She kept getting better. But it seems medicine, and it’s providers, kept fighting against her. Two days after surgery I noticed her leg was swollen. I knew that she had a clot in it. I looked at the chart, making sure that I had not forgotten to write for the medicine meant to prevent this particular complication. No, the order was there. As well, another order was right above it, written by the surgery team, which ordered the exact same medicine. Written twice, but never given. I called the nurse, and no, that medicine hadn’t been given. “It must have been overlooked”, they answered as if it were no big deal. But it was a really big deal to me. They continued explaining, “maybe the chart was moved by one of your colleagues”, and “we have been very busy”. Finally the gasket blew (it isn’t always that firmly attached anyhow, and this episode of apathy flipped it off). I explained heatedly that I didn’t care about any of the excuses, what I cared about was if my patient got her medicines. I emphasized that she could die from this. And how I wrote those orders to prevent stuff like this. And again said that the least important thing to me is the excuses that keep coming. That explanation probably did very little to encourage my relationships with nursing, but I lacked the strength to hold it back.

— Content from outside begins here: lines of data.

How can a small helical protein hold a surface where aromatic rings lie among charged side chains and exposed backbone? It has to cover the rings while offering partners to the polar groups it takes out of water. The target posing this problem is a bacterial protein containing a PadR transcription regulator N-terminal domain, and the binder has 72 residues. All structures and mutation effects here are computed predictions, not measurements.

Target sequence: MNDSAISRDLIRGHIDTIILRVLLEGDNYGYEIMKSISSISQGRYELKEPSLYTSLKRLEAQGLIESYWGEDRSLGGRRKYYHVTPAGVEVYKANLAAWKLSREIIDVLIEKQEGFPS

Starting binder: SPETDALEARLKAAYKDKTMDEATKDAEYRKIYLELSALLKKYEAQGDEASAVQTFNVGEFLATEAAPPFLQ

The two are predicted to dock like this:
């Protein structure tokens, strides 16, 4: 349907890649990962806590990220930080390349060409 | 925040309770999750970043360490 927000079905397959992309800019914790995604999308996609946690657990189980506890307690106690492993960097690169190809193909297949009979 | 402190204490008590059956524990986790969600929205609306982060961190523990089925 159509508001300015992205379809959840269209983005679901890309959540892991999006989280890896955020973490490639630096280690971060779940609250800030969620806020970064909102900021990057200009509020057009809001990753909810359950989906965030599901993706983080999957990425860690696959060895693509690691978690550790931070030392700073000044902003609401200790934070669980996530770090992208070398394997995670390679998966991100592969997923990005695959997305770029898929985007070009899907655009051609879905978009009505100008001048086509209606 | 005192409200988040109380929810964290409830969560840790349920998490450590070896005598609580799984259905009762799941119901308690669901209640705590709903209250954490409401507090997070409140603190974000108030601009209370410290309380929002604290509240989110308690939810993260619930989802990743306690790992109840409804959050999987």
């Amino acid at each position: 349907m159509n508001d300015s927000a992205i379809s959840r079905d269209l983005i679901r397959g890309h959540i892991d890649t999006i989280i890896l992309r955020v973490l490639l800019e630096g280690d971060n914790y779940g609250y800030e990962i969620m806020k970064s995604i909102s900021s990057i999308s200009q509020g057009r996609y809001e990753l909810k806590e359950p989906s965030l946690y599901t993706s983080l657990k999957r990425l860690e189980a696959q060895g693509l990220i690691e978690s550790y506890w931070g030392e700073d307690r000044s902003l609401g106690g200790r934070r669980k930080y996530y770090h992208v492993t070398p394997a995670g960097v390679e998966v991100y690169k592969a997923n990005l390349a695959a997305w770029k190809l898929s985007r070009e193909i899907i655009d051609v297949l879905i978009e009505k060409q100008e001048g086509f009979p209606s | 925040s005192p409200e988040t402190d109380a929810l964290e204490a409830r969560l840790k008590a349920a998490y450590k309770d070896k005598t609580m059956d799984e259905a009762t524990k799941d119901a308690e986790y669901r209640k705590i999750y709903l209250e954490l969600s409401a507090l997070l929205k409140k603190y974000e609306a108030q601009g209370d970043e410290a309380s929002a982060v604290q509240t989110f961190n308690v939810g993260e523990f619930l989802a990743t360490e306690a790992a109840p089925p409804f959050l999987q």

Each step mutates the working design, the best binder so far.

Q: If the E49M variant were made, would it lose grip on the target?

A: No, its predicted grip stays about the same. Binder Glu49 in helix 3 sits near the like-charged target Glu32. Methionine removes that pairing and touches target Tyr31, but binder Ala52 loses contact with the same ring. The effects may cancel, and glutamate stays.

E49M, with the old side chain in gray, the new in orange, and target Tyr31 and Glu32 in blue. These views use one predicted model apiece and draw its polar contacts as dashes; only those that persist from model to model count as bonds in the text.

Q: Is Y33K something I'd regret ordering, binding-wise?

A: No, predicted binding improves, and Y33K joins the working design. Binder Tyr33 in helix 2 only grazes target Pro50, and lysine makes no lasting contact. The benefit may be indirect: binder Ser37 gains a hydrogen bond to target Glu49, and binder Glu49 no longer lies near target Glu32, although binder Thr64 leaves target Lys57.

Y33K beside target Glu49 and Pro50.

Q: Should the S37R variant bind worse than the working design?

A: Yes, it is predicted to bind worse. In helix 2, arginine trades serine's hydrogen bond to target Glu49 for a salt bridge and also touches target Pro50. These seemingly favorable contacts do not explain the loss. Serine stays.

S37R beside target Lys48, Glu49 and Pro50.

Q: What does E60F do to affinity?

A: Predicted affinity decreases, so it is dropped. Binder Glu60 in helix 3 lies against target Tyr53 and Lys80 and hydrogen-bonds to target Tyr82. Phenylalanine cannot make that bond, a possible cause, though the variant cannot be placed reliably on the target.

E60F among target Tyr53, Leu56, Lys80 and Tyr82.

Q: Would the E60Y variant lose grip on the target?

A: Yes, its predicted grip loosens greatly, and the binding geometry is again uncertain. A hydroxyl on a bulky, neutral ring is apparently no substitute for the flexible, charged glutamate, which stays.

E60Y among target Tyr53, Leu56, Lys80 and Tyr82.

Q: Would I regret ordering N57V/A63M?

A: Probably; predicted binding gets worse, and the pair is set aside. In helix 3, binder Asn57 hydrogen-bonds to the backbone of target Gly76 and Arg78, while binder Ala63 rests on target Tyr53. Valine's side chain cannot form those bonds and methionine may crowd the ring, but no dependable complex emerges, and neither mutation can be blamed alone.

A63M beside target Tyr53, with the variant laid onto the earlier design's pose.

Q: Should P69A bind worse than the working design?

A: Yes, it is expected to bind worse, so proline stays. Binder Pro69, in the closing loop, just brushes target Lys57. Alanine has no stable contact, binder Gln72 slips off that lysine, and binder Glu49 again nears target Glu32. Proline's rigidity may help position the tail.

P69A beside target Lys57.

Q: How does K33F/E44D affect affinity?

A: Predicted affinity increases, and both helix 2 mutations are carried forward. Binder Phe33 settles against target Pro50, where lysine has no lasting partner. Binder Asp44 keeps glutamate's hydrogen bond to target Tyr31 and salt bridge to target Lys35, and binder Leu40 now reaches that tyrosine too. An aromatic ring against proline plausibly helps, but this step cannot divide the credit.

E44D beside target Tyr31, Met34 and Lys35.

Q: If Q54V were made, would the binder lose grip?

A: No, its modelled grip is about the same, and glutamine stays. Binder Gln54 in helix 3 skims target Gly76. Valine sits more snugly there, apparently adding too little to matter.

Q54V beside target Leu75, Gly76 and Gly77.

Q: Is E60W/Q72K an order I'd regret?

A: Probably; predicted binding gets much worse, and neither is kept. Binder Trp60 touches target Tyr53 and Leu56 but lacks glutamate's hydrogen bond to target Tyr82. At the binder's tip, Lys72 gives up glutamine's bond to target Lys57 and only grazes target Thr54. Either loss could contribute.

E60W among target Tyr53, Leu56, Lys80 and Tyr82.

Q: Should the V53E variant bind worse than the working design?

In spite of her setback, she started getting better. I had one of the medicine doctors seeing her to make sure her blood clot was being managed correctly. Better and better and better. She always smiled, and it delighted me to finally see her condition catching up with her attitude. She was actually getting better. I transferred her medical care to other doctors to manage her clotting issues and her chemotherapy treatments. I couldn’t really let her go though, I thought of her every day, so found myself going by to make sure she was hanging in there, or to have a quick word of prayer with her.
I got the final pathology back. It was a cancer that is rare, but can be very aggressive. In fact, it was the one I was hoping most against. I went to tell her. I had to make her understand. Medical terms would be lost, so I went with a more accurate description – “I was hoping it would be a type that we could really squash dead, but it is a type that is much harder to kill, and even with the treatment, it could come back”. I told her about the medicines she was going to be taking. How they were cruel to the body, but how she had to hold on, even through the hard times. Looking at her little frail body, I was surprised to hear her so excited to fight against it. And so she did. Made it through the first round of chemo weak but vibrant, and smiling as always.

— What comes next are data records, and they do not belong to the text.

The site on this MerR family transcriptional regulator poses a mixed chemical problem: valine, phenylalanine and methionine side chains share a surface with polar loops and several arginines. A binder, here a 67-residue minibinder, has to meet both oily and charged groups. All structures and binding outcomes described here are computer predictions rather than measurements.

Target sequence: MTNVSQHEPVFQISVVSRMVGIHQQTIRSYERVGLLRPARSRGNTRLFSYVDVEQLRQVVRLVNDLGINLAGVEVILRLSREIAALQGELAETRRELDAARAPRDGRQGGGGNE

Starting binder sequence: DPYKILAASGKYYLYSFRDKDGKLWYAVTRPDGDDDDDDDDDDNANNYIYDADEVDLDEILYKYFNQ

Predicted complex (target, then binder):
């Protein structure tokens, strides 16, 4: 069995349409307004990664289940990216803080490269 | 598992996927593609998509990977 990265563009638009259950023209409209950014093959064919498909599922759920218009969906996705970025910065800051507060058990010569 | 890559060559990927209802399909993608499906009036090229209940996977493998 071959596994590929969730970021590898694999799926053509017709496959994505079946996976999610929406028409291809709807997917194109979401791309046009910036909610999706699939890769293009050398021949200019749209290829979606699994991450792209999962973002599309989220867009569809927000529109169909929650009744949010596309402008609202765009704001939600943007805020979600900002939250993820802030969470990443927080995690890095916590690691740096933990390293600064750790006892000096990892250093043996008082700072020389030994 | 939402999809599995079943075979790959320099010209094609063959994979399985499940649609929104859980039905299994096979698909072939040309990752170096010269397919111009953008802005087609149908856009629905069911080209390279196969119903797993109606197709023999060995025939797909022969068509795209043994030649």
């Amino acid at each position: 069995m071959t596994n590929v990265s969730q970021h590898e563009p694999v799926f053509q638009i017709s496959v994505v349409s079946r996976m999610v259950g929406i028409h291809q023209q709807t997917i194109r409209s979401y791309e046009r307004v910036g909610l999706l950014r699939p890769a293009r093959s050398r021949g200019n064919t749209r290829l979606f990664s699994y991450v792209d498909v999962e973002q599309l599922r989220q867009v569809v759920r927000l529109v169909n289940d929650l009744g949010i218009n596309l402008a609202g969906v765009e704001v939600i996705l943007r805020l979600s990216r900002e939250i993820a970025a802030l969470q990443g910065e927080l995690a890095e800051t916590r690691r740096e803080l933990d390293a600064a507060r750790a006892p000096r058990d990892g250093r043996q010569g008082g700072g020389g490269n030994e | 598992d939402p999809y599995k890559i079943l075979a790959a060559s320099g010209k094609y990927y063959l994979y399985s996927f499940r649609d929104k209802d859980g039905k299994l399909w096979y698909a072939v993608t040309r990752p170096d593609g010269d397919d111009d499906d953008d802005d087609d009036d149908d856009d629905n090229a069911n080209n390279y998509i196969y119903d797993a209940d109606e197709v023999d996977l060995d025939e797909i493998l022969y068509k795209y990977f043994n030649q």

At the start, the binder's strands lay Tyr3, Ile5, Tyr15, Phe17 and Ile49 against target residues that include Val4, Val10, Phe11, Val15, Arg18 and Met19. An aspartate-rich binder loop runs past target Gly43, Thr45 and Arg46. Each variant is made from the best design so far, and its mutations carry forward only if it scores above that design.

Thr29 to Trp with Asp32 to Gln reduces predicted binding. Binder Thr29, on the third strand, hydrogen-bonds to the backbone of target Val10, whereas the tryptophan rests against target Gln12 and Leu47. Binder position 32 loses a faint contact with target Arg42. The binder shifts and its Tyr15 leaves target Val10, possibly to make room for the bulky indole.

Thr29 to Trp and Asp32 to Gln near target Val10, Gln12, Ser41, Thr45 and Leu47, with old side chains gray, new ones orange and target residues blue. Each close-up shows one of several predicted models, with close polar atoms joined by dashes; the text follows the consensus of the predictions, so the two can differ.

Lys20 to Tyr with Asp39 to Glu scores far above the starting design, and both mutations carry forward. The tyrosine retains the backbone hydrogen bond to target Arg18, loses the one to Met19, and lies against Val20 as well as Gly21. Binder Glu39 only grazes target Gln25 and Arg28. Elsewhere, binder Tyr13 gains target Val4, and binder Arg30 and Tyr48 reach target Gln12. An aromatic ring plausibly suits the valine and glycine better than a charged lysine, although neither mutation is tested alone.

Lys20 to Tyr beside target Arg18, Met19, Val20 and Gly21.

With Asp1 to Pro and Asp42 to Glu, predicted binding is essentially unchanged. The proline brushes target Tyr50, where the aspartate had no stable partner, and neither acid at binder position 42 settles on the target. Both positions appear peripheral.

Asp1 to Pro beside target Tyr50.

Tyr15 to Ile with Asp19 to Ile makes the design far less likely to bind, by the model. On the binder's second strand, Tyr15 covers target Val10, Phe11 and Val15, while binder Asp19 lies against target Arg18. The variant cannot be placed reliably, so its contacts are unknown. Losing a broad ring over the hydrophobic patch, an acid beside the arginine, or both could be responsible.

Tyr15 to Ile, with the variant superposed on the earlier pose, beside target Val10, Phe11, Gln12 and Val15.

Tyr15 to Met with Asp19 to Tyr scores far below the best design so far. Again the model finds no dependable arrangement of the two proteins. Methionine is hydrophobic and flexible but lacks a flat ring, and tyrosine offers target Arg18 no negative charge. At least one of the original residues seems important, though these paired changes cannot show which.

About a week passed. Just a few days after she was readmitted for more chemo, I got a call from her brother. He said she was not breathing well and was confused, and that he couldn’t find a doctor. I hung up and called the medical doctor at the hospital to please go and see her. Soon it was clear. Her issues had been “lost” on the readmission. The new doctor didn’t know her well. No one was following her issues. The medicine to treat the blood clot had been forgotten. She died the next morning of a clot that moved to the lung.
I had poured my heart out into her. I cared too much. She loved it when I came to see her. She loved that I would walk through it, and hope through it with her. I loved to watch her get better. But caring wasn’t enough. It seemed that it was an avoidable death, a greater tragedy than when a loss couldn’t have been prevented. Too many things had gone wrong one after the other, leading to the loss of life. I was discouraged and frustrated. And just plain sad.

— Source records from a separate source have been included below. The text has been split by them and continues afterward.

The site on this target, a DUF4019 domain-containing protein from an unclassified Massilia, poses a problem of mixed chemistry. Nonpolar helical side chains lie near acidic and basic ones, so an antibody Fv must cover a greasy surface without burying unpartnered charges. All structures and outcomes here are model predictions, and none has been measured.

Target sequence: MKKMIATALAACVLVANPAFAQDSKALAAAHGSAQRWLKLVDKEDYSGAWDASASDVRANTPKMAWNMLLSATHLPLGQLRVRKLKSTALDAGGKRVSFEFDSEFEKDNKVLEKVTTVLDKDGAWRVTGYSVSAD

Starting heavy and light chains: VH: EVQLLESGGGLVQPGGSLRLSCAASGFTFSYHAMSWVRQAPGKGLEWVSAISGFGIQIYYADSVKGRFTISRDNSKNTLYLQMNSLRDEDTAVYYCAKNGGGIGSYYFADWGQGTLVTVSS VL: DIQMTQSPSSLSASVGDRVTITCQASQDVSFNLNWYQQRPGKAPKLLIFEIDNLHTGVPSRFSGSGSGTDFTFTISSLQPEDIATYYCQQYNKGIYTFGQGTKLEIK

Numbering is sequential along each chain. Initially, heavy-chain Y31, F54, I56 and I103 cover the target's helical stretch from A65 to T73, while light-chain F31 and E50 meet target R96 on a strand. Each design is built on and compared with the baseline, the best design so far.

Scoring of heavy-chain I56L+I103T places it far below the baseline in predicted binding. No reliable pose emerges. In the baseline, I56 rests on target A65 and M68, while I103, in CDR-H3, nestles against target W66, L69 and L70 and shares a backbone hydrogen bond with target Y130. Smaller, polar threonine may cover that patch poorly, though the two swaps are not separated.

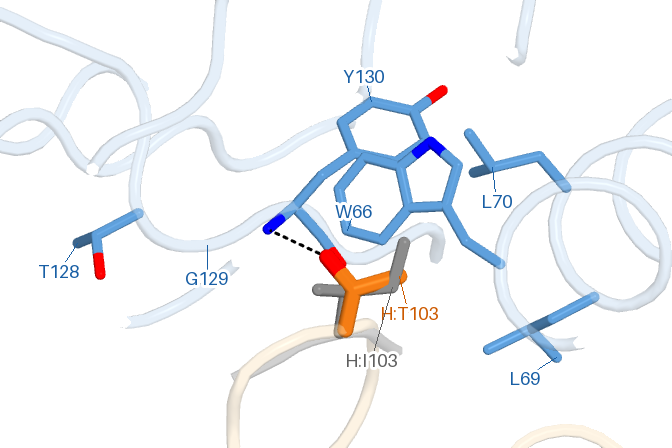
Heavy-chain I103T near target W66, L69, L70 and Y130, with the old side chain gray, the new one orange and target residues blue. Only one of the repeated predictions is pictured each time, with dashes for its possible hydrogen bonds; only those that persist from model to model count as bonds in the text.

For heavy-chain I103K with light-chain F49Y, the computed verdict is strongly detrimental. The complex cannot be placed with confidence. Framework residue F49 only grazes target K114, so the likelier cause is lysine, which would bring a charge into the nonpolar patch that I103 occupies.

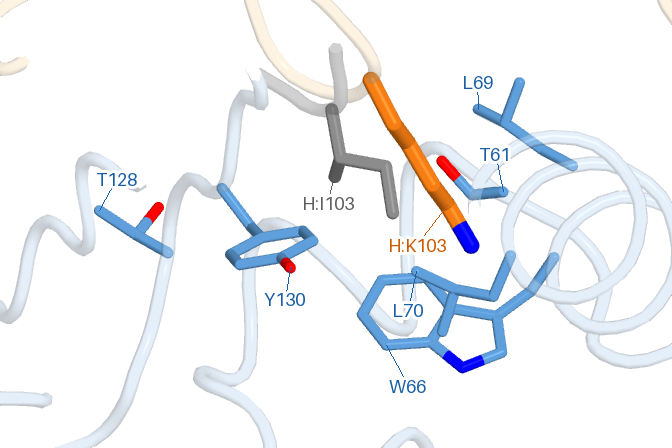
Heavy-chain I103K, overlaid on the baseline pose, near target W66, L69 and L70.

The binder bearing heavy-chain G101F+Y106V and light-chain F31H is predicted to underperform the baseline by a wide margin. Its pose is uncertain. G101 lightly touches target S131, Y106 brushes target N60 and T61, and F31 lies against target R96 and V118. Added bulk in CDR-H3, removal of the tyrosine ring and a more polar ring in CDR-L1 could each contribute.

It is a hard reminder that my best is not enough. That medicine isn’t enough. Out here we need better training, better management, a better system. Our resources, including both human resources and medical resources, are stretched too thin. In fact, for most of the society here such loss of life is accepted as normal. It is not the exception. All those things really are issues. But if they were fixed, it still wouldn’t be enough. It still couldn’t make sense of the madness of circumstances that we pass through. It couldn’t make sense of our losses.
But my patient seemed to make sense of life, at least to me. In spite of her circumstance, I never saw a bad attitude. She never complained, though she certainly had reason. There was no feeling sorry for herself. In the midst of great pain, she pushed through with a smile. Over one hurdle, over another, she just kept climbing. While I was frustrated and tired from fighting on her behalf, she was just resting and trusting that God would care for her. She did want the medical care, she wanted help, but she knew that it wasn’t ultimate. She could rest in Him.
Too often I cannot rest. I am too busy fighting. I fight on behalf of my patients. I push to make the staff provide better care. I fight for the injustices I see all around. Sometimes I work as though I am holding up everything around me. Frustrations abound because I carry more than I am meant to. My grasp is a bit too tight. One day I will know better how and what to fight. One day I will know better how to rest in Him.
For this time, in spite of the struggles and frustrations, I have lost the battle on her behalf. Yet still she rests, now more completely than she ever has.